Amacın din öğretimi olmadığını biliyoruz, çünkü fazlasıyla Din Kültürü ve Ahlak Bilgisi öğretmeni zaten mevcut. Amacın "değerler eğitimi" de olmadığını herkes çok iyi biliyor. Zira tüm öğretmenlerimiz bu alanda yeterince donanımlıyken, özellikle bu konuda uzmanlaşmış Psikolojik Danışmanlık ve Rehberlik (PDR) öğretmenlerimiz de var.
Bugün atama bekleyen çok sayıda PDR öğretmenimiz, okullarda rehberlik çalışmalarının daha etkin ve sağlıklı yürütülmesini bekliyor. Eğitimin niteliğini artırmak ve öğrencilerimize daha iyi bir gelecek sunmak için, acilen daha fazla rehber öğretmen ataması yapılmalıdır.
Okullar, öğretmenlerin çalışma alanıdır. Eğitim, öğretmenlerin işidir. Okulda dersleri öğretmenler verir. Herkes yerini ve haddini bilsin!

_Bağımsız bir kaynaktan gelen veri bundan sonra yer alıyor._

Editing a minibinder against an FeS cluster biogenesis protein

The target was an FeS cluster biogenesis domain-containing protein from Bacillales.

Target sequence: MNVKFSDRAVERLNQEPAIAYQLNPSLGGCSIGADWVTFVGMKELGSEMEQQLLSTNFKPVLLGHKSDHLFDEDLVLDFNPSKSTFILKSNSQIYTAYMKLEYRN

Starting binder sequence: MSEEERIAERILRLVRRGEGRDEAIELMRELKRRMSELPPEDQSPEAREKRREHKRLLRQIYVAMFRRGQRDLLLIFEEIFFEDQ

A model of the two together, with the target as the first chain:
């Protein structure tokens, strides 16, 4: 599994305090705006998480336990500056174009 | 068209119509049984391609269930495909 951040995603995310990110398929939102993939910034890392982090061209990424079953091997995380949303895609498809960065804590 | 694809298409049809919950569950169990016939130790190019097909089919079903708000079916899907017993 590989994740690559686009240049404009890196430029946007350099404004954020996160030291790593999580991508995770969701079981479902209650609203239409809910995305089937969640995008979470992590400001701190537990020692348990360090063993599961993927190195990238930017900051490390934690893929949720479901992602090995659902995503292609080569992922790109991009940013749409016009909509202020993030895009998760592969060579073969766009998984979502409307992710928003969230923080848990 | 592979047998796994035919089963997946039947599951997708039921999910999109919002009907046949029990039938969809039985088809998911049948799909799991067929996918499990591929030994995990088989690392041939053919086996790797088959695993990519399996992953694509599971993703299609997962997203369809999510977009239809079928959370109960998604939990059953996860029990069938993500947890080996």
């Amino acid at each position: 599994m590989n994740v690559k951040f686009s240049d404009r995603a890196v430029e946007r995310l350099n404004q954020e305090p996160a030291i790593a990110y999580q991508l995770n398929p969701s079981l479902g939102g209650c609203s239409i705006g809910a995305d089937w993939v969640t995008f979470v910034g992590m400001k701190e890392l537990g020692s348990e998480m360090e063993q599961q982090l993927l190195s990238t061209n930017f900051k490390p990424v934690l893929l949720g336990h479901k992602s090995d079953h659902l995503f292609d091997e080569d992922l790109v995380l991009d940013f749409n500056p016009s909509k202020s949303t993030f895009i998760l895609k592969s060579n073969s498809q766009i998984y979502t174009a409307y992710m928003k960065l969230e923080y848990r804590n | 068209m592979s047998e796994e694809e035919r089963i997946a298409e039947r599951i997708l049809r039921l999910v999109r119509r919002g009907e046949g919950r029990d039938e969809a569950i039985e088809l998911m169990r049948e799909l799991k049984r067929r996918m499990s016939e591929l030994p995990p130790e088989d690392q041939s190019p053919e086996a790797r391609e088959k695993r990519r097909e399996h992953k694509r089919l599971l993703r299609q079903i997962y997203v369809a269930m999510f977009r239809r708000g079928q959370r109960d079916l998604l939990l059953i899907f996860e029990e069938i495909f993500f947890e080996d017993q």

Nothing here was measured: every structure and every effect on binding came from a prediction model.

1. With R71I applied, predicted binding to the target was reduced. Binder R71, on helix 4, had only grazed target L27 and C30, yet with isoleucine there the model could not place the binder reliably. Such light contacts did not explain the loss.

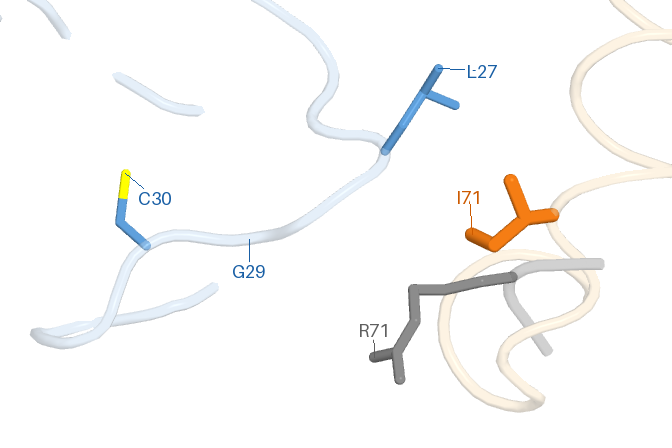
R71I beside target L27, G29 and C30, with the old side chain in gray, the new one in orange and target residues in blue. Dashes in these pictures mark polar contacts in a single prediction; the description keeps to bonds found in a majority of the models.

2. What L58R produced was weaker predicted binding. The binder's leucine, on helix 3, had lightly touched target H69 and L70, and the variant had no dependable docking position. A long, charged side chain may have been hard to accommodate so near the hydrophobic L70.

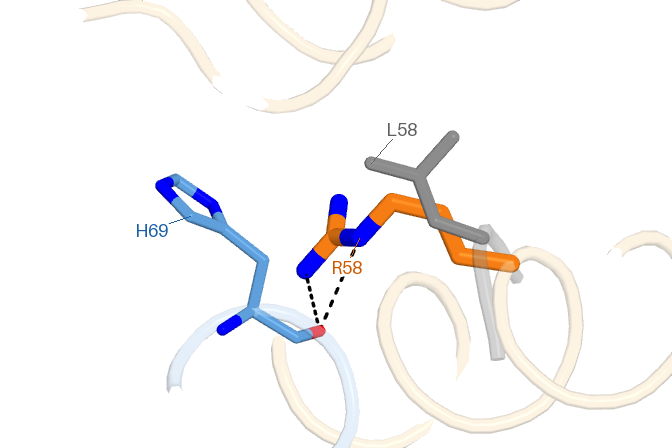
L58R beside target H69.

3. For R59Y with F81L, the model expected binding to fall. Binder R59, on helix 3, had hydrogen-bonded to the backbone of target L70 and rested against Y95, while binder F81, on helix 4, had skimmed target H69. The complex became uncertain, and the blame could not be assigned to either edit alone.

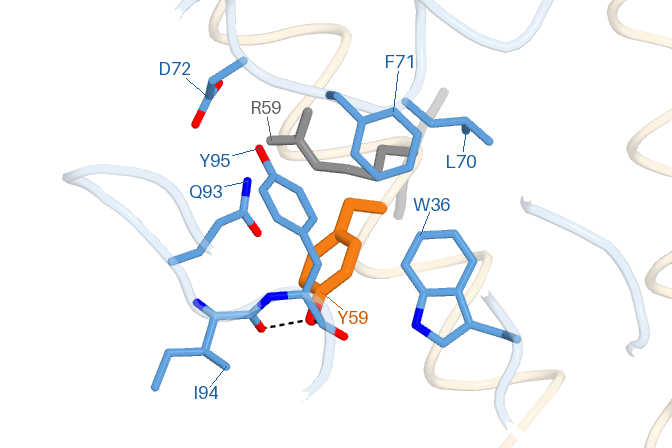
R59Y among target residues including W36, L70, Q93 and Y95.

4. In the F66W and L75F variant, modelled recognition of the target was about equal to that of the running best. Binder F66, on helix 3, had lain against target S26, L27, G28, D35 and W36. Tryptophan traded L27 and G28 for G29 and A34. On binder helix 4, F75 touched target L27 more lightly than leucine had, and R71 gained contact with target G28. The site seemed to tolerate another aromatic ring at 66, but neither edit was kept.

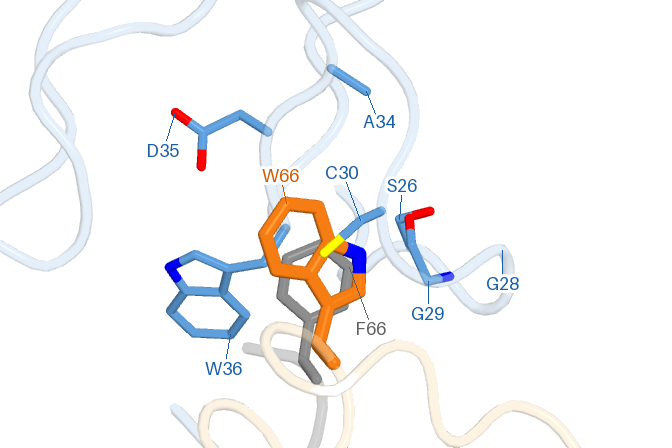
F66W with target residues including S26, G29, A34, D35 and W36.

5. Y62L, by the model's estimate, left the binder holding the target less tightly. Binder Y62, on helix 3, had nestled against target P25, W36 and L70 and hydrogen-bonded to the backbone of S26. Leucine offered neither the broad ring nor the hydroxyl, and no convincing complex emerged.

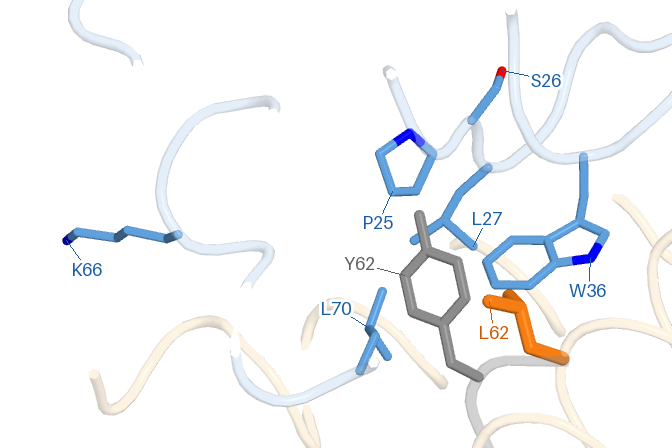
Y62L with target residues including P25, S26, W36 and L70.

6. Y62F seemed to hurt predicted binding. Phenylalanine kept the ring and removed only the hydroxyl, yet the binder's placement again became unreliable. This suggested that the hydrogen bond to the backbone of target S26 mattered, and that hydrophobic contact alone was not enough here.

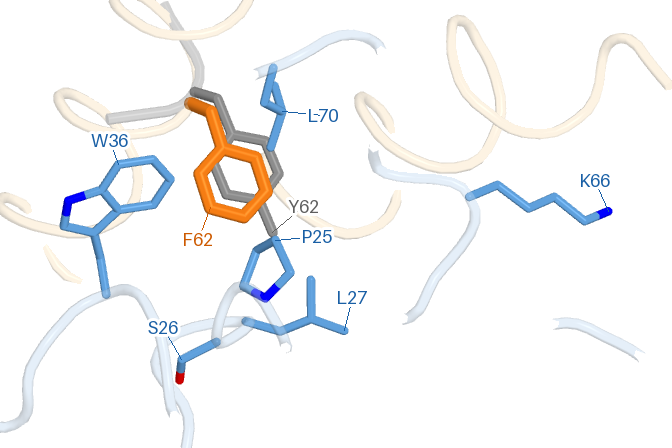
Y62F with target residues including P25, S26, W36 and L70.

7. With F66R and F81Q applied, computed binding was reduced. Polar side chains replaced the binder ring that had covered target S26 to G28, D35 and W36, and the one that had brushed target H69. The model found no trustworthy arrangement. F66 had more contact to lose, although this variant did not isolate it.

Eğitim, öğretmenle yapılır. Öğretmen, Başöğretmeninin kendisine emanet ettiği öğrencilerine her zaman sahip çıkar. Bu görevi yerine getirdiği için gericilerin hedef aldığı öğretmene ise Başöğretmenin eğitim neferlerinin ortak çatısı olan Eğitim-İş sonuna kadar sahip çıkar. Bunu tekrar tekrar göstermek, Cumhuriyet dersi vermek görevimizdir. Vereceğiz!”